YOUR TASK —
Below are lines of data; restate word for word those running from the line containing "Engineer: The target" to the line containing "16, 4: 189950800078052990920039993921990823494939870009505070", inclusive, and no others.

*** AVAILABLE DATA ***

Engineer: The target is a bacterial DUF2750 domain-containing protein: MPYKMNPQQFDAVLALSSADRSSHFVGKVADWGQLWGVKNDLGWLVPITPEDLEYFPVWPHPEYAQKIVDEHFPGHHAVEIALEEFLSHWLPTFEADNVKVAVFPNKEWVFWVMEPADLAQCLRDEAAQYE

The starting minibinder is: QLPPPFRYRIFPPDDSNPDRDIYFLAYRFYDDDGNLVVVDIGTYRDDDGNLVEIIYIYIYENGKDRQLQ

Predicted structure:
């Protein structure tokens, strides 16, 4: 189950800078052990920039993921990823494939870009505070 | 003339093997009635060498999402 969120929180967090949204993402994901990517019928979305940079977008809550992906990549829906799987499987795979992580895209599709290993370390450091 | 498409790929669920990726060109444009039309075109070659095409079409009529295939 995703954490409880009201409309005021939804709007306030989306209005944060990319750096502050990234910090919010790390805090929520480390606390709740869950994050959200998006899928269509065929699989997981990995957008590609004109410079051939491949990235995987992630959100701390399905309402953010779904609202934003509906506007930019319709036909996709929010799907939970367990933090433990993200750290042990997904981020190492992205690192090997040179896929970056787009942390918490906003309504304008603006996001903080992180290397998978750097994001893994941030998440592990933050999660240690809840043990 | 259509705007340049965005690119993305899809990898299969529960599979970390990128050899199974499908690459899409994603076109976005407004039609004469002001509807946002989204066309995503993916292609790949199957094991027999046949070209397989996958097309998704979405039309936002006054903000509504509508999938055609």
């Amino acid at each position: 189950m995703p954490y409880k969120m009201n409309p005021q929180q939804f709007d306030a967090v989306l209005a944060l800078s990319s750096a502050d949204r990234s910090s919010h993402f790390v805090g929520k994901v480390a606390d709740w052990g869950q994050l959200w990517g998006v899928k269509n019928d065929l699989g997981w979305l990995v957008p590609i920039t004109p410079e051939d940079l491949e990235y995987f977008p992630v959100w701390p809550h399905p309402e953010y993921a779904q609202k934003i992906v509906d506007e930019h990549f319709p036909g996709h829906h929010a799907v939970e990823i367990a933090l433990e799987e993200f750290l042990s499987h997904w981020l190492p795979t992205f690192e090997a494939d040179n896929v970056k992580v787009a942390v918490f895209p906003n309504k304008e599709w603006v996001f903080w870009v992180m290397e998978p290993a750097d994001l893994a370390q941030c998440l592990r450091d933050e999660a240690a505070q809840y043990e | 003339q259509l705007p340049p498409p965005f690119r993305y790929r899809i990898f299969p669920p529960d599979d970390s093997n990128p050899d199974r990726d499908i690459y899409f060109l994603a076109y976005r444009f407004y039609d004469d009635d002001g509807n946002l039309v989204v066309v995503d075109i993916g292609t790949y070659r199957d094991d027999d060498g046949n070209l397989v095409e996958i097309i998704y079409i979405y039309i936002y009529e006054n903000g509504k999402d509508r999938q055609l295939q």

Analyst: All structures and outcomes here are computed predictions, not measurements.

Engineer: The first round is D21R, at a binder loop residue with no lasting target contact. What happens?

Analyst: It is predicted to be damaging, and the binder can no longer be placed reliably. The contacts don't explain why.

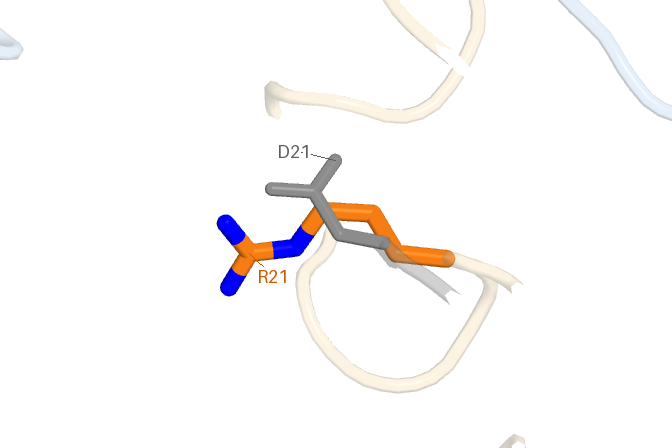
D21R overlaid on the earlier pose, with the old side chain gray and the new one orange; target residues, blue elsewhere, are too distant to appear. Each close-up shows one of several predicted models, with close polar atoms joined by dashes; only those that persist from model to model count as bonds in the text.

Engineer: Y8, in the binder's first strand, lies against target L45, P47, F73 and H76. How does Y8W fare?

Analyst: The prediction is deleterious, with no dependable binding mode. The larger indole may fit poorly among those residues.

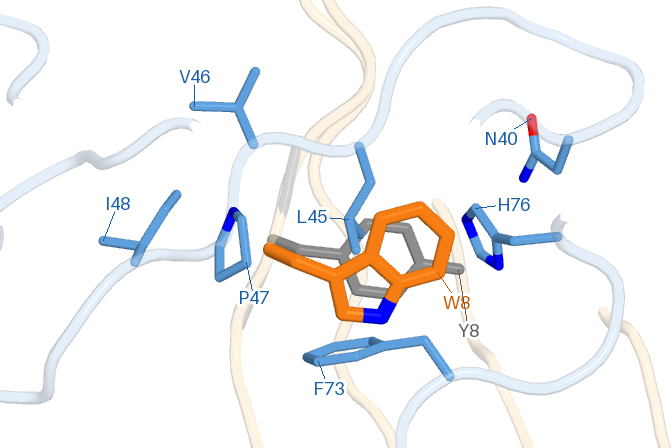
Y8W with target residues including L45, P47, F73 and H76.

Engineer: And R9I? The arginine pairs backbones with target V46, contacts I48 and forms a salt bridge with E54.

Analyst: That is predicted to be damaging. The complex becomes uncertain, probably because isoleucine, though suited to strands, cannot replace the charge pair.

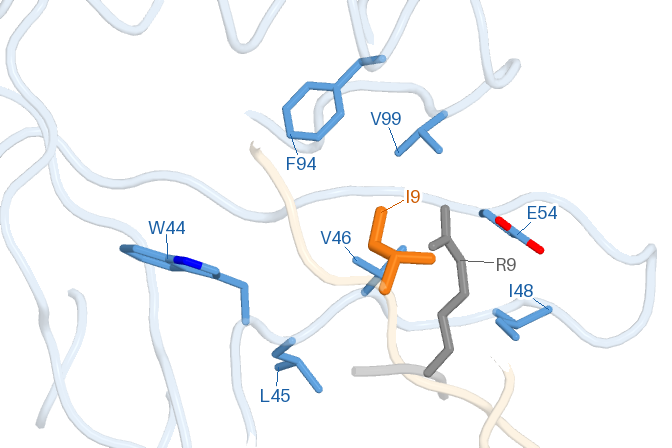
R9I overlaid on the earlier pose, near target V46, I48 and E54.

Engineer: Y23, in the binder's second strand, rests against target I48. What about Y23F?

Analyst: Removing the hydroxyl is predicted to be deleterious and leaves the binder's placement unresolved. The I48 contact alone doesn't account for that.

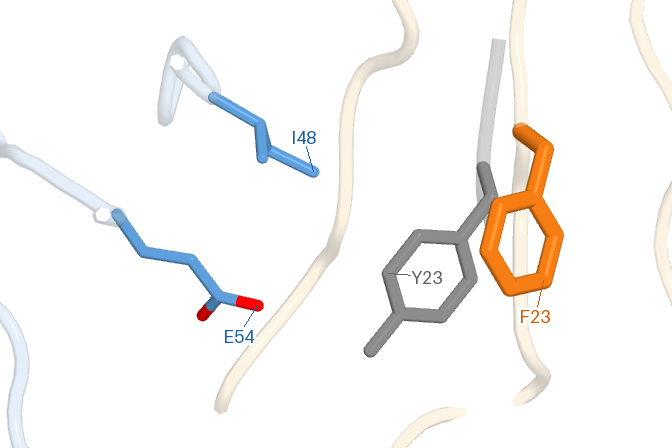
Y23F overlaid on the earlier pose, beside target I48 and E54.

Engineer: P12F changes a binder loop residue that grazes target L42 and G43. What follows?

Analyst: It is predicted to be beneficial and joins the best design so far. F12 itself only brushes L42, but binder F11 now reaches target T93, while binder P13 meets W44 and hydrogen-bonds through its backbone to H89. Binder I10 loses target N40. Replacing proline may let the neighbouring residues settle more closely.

*** End of AVAILABLE DATA ***
*** AVAILABLE DATA ***

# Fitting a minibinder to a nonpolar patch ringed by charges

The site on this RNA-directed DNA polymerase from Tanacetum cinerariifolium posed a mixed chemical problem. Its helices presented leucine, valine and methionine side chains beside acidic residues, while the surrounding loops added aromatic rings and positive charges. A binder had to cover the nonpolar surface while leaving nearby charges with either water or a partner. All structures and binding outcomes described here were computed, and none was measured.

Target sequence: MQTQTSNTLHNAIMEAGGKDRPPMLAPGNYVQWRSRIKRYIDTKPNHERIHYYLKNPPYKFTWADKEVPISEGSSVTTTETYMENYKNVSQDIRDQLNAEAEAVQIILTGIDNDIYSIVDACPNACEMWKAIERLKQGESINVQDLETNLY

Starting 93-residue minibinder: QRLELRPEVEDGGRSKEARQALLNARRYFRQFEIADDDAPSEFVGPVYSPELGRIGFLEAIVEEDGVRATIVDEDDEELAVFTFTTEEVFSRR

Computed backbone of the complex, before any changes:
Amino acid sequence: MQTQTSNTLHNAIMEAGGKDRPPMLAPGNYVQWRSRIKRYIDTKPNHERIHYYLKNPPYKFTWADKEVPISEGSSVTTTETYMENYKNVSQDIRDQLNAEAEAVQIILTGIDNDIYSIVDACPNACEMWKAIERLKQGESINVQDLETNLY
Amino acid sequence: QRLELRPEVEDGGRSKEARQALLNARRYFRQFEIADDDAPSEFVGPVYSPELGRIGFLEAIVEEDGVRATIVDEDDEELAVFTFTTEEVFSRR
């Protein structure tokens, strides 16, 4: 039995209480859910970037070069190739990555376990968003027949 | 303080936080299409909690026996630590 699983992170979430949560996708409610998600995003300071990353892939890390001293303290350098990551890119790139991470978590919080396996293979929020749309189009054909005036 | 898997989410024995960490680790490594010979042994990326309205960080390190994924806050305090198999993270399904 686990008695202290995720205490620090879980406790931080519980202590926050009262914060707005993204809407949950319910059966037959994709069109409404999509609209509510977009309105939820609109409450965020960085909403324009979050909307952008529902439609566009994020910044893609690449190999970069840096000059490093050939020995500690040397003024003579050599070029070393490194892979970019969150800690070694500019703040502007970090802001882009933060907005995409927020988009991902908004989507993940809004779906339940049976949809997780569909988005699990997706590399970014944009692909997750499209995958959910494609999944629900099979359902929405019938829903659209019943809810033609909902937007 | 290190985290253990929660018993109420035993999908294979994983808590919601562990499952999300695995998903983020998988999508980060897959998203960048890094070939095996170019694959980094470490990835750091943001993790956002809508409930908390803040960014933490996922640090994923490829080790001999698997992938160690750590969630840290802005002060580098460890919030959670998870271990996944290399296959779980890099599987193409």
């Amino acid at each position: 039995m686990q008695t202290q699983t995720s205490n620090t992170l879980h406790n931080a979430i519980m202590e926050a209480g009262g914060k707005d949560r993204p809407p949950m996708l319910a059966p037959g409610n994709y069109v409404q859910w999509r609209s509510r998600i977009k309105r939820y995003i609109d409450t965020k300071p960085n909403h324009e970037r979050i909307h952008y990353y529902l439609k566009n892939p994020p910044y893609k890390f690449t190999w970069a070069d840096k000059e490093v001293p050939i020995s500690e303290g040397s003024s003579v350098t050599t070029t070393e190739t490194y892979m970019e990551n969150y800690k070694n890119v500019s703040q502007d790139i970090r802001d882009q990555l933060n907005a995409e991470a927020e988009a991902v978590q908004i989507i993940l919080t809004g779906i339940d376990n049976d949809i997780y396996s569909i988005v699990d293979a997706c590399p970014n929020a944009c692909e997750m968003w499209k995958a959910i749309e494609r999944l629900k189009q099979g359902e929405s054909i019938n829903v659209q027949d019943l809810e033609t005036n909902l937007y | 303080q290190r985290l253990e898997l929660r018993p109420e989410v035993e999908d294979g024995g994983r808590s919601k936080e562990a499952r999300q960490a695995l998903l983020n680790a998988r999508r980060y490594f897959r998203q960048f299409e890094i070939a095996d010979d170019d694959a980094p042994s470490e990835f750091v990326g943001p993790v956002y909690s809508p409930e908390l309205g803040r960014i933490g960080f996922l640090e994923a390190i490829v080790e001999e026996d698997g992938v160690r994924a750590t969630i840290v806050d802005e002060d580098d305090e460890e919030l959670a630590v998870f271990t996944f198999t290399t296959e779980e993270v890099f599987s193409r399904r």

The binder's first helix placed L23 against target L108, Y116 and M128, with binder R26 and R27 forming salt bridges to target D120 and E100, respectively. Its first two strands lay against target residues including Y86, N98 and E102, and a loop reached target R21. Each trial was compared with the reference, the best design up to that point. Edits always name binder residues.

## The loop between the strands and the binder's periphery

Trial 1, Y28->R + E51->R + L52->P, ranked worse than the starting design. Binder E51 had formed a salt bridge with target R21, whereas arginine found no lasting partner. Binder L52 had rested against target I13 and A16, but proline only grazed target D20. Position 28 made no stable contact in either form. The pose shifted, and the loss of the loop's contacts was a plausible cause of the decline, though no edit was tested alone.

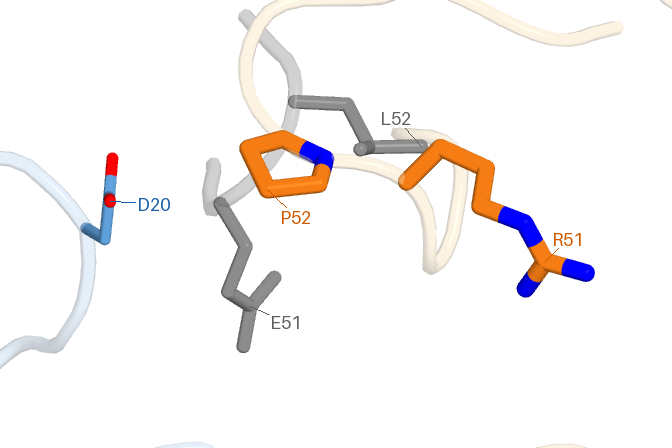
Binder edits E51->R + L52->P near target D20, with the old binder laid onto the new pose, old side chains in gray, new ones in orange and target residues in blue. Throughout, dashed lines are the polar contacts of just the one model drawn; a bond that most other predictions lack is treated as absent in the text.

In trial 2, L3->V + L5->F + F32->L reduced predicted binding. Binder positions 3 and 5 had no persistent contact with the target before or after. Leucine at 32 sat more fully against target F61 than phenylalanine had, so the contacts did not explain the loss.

*** End of AVAILABLE DATA ***

OUTPUT BELOW —
Engineer: The target is a bacterial DUF2750 domain-containing protein: MPYKMNPQQFDAVLALSSADRSSHFVGKVADWGQLWGVKNDLGWLVPITPEDLEYFPVWPHPEYAQKIVDEHFPGHHAVEIALEEFLSHWLPTFEADNVKVAVFPNKEWVFWVMEPADLAQCLRDEAAQYE

The starting minibinder is: QLPPPFRYRIFPPDDSNPDRDIYFLAYRFYDDDGNLVVVDIGTYRDDDGNLVEIIYIYIYENGKDRQLQ

Predicted structure:
């Protein structure tokens, strides 16, 4: 189950800078052990920039993921990823494939870009505070 | 003339093997009635060498999402 969120929180967090949204993402994901990517019928979305940079977008809550992906990549829906799987499987795979992580895209599709290993370390450091 | 498409790929669920990726060109444009039309075109070659095409079409009529295939 995703954490409880009201409309005021939804709007306030989306209005944060990319750096502050990234910090919010790390805090929520480390606390709740869950994050959200998006899928269509065929699989997981990995957008590609004109410079051939491949990235995987992630959100701390399905309402953010779904609202934003509906506007930019319709036909996709929010799907939970367990933090433990993200750290042990997904981020190492992205690192090997040179896929970056787009942390918490906003309504304008603006996001903080992180290397998978750097994001893994941030998440592990933050999660240690809840043990 | 259509705007340049965005690119993305899809990898299969529960599979970390990128050899199974499908690459899409994603076109976005407004039609004469002001509807946002989204066309995503993916292609790949199957094991027999046949070209397989996958097309998704979405039309936002006054903000509504509508999938055609």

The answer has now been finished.